Hermansyah berbicara soal kejanggalan Sistem Informasi Penghitungan Suara (situng) KPU, terutama terkait kesalahan input data perolehan suara sehingga menampilkan data keliru.

"Saya mendatangi KPU Pusat 3 Mei dan KPUD Bogor 4 Mei bersama Fadli Zon. Di sisi KPU pusat, banyak sekali kelemahan dari sisi pelaporan, kalau kita lihat, saya sendiri membaca mendapatkan informasi sekitar 73 ribu kesalahan di sisi input dilaporkan ke Bawaslu dan sebagainya, itu yang saya baca," ujar Hermansyah dalam sidang lanjutan sengketa hasil pilpres, di Gedung Mahkamah Konstitusi (MK), Jakarta Pusat, Rabu (19/6/2019).

"Jadi dari sisi saya menyimpulkan ada satu kelemahan yang paling mendasar adalah bagaimana melakukan input di situng," papar Hermansyah.

Saksi paslon 02 ini juga mempersoalkan kinerja penginput data dan verifikator. Dia menyebut KPU menetapkan jumlah petugas terkait situng sebanyak 25 orang.

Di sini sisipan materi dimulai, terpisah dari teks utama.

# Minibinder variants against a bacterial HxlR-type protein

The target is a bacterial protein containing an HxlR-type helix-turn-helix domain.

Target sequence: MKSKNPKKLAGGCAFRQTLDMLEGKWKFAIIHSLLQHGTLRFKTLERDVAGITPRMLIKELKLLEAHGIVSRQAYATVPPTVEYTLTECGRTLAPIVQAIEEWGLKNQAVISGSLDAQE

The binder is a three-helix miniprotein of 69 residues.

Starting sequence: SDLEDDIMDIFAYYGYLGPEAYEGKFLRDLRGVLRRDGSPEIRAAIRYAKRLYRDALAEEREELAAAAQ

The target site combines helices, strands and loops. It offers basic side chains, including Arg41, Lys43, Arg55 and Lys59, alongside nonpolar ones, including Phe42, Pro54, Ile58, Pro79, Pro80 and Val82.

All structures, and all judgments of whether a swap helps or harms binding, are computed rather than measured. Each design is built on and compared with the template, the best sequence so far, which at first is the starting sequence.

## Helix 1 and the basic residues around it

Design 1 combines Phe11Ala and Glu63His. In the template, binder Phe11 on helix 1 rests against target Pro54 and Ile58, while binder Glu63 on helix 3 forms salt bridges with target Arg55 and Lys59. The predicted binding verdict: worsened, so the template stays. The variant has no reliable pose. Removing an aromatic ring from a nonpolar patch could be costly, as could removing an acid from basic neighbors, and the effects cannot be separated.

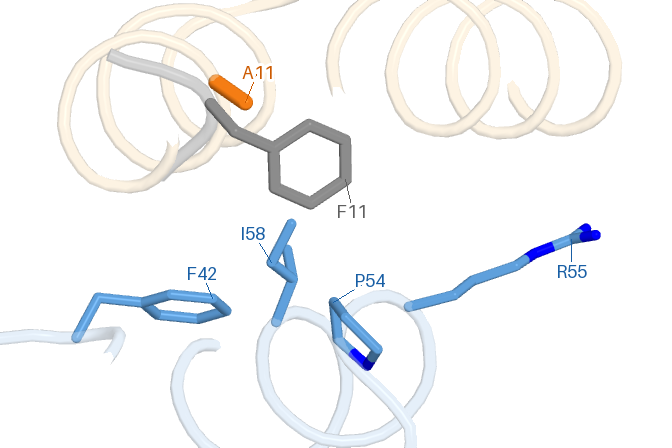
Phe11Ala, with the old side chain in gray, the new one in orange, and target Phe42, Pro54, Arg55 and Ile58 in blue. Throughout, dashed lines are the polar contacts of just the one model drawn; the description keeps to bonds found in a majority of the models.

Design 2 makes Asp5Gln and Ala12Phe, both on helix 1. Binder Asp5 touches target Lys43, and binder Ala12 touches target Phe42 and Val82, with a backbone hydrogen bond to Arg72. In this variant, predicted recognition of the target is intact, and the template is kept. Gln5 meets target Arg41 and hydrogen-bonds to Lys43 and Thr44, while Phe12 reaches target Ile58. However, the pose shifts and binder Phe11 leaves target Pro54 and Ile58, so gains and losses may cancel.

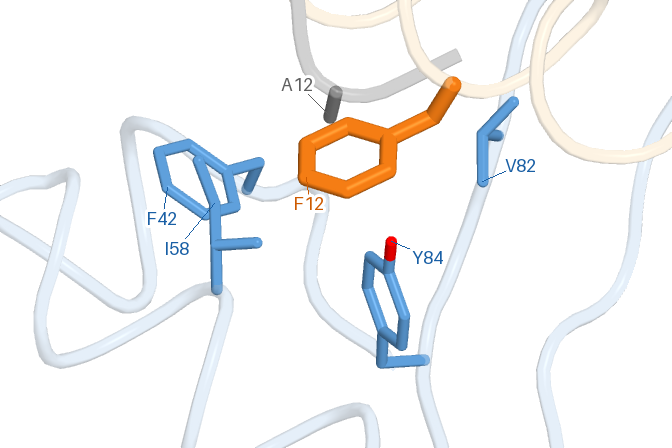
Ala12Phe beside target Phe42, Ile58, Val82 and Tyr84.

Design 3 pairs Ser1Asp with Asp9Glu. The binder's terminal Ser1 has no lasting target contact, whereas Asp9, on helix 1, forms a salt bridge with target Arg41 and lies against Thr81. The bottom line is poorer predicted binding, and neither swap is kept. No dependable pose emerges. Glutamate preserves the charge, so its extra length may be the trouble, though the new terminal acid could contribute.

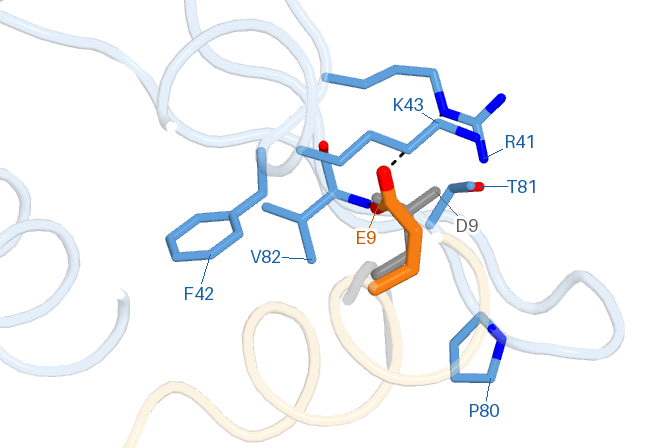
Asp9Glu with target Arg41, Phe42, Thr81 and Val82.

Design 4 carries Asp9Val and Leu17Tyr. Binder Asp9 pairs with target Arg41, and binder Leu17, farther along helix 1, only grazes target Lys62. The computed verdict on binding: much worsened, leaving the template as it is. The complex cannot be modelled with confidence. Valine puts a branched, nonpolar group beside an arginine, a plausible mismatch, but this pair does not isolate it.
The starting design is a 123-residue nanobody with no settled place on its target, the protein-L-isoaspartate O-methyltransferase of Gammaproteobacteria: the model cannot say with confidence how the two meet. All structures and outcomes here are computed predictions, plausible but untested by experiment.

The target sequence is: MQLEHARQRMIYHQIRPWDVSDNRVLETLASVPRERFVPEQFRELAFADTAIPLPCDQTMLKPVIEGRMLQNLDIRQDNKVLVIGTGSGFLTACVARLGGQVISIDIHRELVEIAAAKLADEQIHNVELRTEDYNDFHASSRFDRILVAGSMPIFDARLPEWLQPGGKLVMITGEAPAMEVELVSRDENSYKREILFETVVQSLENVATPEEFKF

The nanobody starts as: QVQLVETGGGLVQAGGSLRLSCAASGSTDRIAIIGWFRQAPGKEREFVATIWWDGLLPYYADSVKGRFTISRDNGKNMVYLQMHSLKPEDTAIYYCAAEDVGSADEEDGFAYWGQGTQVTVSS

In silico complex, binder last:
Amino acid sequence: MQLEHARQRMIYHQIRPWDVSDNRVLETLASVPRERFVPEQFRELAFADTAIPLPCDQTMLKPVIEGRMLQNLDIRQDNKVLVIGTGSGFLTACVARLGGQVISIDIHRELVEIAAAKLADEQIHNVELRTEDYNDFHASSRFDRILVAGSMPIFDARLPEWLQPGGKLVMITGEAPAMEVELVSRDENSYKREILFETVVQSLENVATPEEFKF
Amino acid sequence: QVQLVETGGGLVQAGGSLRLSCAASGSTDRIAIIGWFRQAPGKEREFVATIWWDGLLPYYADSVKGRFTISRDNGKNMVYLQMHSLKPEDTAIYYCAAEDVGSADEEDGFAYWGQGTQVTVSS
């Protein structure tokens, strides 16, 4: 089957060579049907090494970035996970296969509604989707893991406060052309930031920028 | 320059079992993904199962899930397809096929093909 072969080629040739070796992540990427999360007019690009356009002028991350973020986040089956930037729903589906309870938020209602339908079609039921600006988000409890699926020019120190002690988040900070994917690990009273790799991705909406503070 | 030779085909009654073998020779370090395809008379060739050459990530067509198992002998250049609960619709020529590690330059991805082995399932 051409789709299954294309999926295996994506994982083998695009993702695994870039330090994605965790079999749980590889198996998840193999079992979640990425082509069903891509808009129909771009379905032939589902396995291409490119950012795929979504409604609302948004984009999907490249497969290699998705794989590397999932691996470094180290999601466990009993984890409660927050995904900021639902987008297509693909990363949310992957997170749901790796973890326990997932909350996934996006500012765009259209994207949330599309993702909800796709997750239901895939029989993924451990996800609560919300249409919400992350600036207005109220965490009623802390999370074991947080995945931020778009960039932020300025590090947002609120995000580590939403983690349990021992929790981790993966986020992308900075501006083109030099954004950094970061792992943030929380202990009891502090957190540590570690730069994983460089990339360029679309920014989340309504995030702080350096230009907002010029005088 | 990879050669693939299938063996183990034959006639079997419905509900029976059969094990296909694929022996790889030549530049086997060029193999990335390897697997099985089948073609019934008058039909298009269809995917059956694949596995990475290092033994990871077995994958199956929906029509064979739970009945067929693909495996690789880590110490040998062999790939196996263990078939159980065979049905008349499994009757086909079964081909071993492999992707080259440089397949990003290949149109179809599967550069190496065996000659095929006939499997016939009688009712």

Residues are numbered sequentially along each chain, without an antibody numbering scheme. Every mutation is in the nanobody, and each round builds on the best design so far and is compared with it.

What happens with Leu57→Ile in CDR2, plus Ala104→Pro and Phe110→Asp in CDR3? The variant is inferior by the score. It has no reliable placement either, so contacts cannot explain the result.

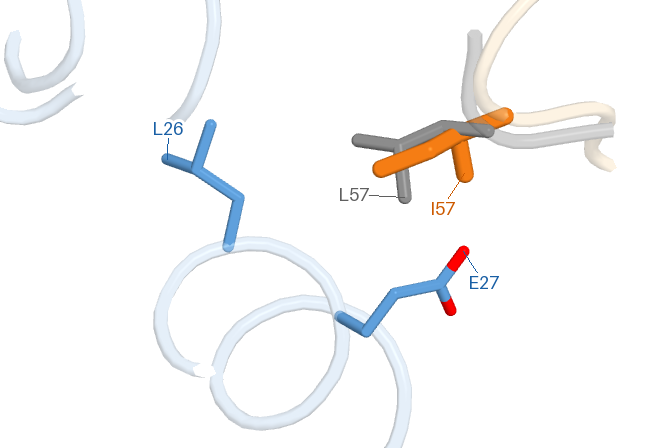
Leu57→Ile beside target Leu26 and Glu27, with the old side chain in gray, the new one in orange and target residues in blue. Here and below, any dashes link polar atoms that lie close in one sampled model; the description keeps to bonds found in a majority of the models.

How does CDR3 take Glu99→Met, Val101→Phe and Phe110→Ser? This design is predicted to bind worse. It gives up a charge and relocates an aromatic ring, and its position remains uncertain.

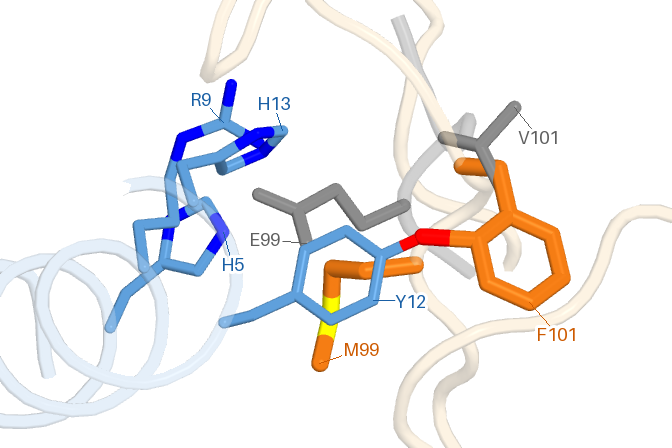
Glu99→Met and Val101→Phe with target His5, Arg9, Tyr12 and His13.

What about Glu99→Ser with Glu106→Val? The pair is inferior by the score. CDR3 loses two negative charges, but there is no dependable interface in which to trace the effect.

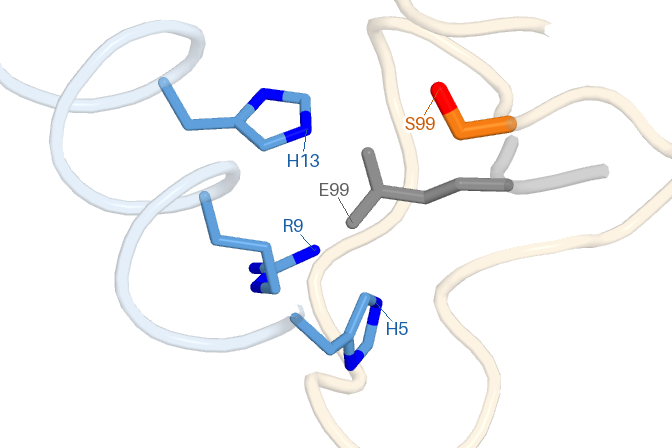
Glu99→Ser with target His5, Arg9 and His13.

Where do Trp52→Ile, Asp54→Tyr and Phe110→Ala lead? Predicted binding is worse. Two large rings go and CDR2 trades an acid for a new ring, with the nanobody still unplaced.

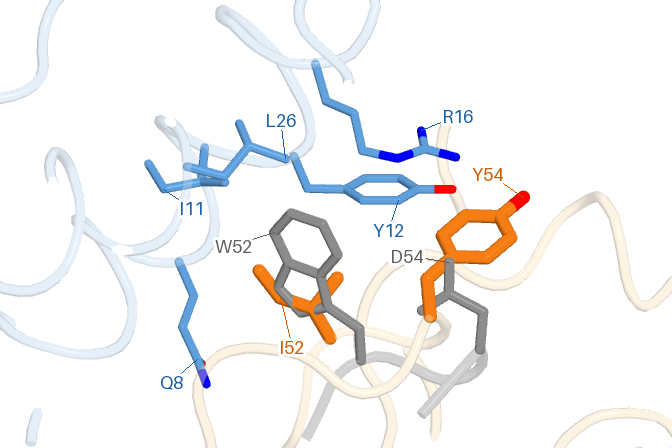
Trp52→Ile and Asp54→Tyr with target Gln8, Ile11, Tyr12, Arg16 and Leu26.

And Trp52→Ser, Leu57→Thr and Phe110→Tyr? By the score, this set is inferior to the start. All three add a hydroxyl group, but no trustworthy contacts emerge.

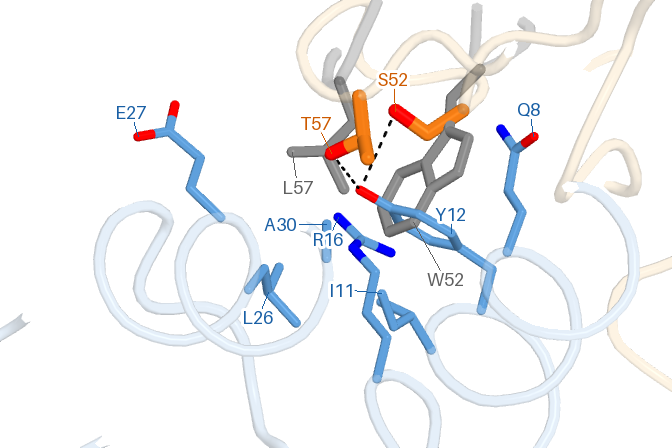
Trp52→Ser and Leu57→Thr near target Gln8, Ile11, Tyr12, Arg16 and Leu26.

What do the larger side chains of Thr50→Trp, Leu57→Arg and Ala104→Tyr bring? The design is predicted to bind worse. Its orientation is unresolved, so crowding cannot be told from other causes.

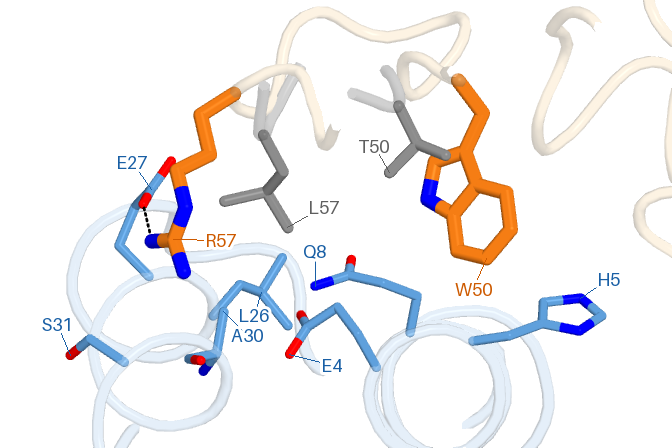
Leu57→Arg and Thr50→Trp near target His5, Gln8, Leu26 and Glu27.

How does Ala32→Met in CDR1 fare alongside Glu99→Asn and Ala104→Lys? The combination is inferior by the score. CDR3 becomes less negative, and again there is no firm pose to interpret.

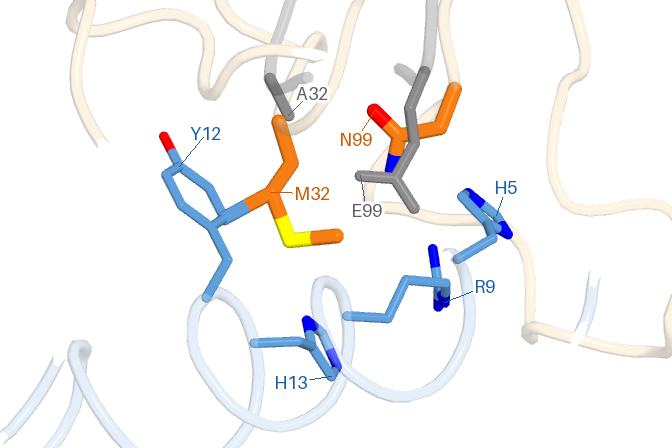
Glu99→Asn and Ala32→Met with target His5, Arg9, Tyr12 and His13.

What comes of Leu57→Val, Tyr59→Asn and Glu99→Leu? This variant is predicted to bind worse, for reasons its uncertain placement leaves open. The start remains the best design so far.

"Tapi saat saya kunjungi di Bogor sekitar 4 orang dan seorang verifikator itu seorang pegawai negeri dan dia punya admin pegawai negeri itu saya peroleh dari meninjau KPUD Bogor," kata Hermansyah.

Hermansyah juga melihat bahwa hasil scan C1 dan teks berisi informasi di dalam C1 tidak masuk dalam waktu yang sama.

"Kita lihat ada ribuan file tanpa teks. Delay antara pengiriman teks bisa 5-10 menit setelah itu baru file ditampilkan," ujar Hermansyah.

Menurut Hermansyah, seharusnya foto atau hasil scan dokumen C1 bisa masuk ke dalam sistem bersamaan dengan versi teksnya sehingga data yang muncul ke publik tidak salah.

Hermansyah mengatakan, pada era teknologi saat ini seharusnya tidak sulit untuk melakukan hal itu.

"Dengan adanya teknologi yang kita miliki sekarang seharusnya kelambatan dan kesalahan itu tidak terjadi lagi," ujar Hermansyah.